We design algorithms of “optimal" data complexity for several natural problems about first-order queries on structures of bounded degree. For that purpose, we first introduce a framework to deal with logical or combinatorial problems R ⊂ I x O whose instances x ∈ I may admit of several solutions R(x) = {y ∈ O : (x,y) ∈ R}. One associates to such a problem several specific tasks: compute a random (for the uniform probability distribution) solution y ∈ R(x); enumerate without repetition each solution yj in some specific linear order y0 < y1 < ... < yn-1 where R(x) = {y0,...,yn-1}; compute the solution yj of rankj in the linear order <.
Algorithms of “minimal" data complexity are presented for the following problems: given any first-order formula $\varphi(\bar{v})$ and any structure S of bounded degree:
(1) compute a random element of $\varphi(S)=\{\bar{a}: (S,\bar{a})\models\varphi(\bar{v})\}$;
(2) compute the jth element of $\varphi(S)$ for some linear order of $\varphi(S)$;
(3) enumerate the elements of $\varphi(S)$ in lexicographical order.

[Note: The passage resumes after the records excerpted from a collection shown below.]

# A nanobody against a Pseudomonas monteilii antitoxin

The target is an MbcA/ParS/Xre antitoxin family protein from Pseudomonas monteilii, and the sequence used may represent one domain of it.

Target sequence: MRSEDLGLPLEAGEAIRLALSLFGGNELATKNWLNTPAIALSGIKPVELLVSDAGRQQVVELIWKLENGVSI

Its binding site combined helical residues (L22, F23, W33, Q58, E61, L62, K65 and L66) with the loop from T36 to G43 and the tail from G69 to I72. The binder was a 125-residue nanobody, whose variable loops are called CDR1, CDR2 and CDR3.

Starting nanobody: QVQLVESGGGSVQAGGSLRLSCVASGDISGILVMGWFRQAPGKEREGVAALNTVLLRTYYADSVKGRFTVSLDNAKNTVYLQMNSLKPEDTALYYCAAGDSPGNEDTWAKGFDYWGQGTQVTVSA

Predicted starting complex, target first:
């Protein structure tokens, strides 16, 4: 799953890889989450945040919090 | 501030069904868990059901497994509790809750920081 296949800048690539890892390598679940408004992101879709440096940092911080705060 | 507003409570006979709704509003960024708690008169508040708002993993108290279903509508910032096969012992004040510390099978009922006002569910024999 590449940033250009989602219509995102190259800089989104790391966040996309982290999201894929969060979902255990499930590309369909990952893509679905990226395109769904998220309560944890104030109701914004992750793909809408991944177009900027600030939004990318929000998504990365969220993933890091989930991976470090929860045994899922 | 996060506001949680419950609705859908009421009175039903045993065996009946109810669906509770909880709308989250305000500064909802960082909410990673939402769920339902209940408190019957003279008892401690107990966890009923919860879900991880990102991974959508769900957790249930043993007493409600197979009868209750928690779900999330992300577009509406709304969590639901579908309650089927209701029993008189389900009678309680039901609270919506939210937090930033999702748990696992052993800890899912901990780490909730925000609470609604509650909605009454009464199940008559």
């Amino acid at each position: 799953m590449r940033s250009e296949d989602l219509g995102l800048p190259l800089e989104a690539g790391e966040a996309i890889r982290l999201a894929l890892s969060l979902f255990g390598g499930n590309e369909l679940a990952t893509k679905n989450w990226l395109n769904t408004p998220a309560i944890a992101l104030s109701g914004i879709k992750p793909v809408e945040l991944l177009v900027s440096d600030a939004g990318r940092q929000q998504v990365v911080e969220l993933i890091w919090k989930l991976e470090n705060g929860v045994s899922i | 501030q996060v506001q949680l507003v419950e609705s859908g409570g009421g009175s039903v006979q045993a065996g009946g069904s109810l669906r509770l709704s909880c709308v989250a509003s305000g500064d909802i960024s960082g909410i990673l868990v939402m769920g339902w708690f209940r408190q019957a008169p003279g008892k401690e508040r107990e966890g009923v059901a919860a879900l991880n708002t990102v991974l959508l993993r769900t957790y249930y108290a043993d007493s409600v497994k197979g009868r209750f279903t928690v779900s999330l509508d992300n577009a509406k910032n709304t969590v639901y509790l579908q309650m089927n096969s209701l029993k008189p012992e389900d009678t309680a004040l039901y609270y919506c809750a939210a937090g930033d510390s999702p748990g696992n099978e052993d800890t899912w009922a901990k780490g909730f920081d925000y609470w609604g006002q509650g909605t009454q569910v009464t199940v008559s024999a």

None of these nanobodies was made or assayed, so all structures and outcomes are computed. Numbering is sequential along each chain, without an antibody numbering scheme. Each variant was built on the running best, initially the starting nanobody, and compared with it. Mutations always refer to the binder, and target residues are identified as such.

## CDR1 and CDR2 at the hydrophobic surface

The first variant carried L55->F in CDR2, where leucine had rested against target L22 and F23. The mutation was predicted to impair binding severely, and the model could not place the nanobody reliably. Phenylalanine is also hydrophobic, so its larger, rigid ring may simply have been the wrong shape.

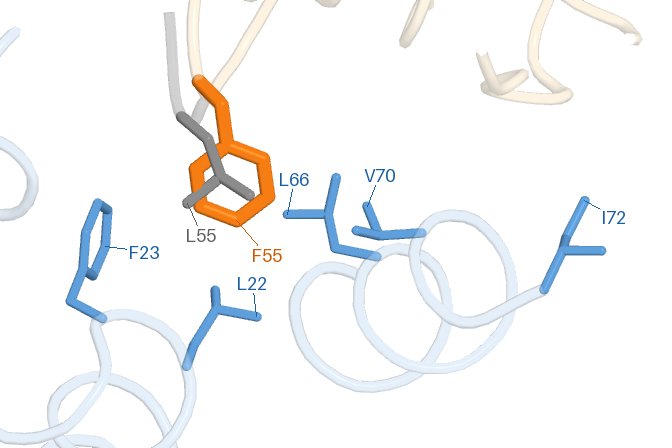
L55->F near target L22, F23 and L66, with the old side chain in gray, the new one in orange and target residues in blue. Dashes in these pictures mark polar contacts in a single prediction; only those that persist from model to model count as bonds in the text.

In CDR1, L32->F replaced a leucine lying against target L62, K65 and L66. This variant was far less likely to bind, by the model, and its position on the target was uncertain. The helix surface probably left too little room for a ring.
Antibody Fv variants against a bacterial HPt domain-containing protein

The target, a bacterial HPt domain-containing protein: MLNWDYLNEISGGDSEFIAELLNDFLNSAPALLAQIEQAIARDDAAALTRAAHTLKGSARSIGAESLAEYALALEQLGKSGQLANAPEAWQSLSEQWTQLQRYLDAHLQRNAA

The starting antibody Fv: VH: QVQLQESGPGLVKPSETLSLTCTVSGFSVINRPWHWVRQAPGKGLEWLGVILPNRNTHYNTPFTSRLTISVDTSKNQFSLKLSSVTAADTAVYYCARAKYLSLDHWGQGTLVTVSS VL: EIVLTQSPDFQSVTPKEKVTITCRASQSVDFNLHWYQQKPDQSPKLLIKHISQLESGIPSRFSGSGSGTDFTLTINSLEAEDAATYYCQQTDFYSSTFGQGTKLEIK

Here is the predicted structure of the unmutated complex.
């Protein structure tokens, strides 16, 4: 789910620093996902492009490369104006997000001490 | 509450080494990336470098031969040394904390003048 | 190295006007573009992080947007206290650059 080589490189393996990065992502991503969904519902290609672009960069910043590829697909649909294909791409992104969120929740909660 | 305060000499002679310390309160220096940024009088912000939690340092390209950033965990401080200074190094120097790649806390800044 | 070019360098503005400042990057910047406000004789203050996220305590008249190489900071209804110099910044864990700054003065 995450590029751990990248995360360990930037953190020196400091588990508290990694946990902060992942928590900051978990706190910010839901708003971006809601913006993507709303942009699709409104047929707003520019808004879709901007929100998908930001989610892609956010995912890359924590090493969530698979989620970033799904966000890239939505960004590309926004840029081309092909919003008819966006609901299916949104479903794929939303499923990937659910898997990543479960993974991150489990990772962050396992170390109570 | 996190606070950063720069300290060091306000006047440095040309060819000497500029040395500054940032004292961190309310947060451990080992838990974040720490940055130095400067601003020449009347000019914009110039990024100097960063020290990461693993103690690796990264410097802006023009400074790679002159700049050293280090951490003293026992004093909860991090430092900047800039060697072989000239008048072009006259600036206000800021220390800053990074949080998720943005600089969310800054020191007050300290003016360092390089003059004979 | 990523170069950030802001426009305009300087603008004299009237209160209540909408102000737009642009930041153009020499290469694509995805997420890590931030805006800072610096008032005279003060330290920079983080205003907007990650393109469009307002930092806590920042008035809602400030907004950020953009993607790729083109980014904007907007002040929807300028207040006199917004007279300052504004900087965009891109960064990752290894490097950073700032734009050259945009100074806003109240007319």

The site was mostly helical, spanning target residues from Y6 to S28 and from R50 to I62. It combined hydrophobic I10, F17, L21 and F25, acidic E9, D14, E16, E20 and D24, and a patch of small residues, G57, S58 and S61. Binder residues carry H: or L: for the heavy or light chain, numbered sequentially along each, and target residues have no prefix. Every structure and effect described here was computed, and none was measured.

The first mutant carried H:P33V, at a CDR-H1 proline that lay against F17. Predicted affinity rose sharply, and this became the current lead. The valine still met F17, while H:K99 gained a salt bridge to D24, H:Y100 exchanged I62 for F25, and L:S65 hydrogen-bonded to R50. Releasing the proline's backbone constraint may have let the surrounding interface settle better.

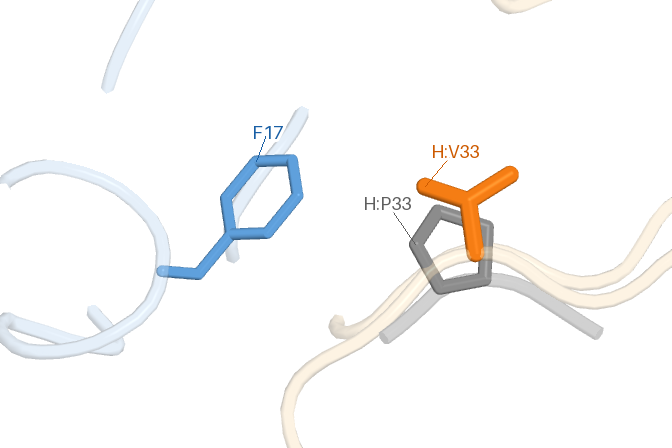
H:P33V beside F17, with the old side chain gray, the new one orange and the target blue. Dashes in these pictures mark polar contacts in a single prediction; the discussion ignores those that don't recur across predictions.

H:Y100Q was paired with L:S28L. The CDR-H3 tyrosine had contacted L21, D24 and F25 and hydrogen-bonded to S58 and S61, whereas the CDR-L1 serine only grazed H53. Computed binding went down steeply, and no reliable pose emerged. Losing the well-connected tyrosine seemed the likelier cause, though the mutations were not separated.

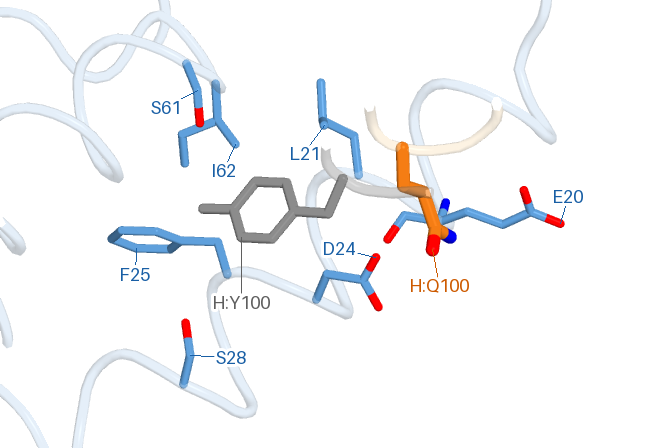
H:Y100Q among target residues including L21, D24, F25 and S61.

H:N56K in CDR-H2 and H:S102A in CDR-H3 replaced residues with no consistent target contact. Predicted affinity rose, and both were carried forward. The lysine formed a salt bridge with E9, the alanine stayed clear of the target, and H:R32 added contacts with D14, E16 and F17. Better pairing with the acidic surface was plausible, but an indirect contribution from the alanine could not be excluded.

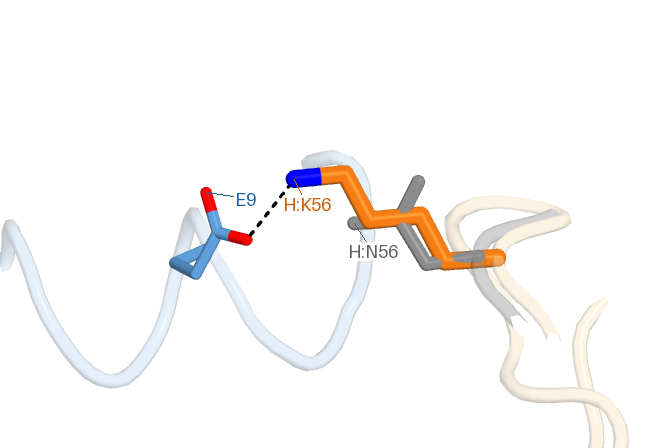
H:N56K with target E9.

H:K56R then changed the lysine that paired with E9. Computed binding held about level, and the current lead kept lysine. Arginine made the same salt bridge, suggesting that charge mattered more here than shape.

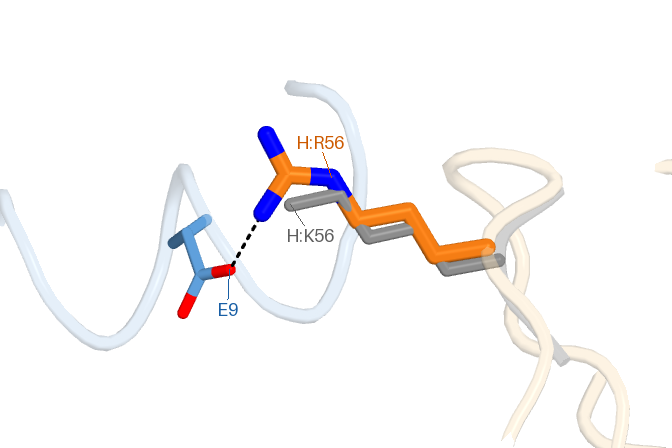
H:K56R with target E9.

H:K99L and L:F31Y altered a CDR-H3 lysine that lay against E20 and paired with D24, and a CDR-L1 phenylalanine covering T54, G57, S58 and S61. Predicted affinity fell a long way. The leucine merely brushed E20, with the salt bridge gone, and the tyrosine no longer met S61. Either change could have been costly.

More precisely, we prove that, for any fixed formula φ, the above problem (1) (resp. (2), (3)) can be computed within average constant time (resp. within constant time, with constant delay) after a linear (O(|S|)) precomputation. Our essential tool for deriving those complexity results is a normalization procedure of first-order formulas on bijective structures.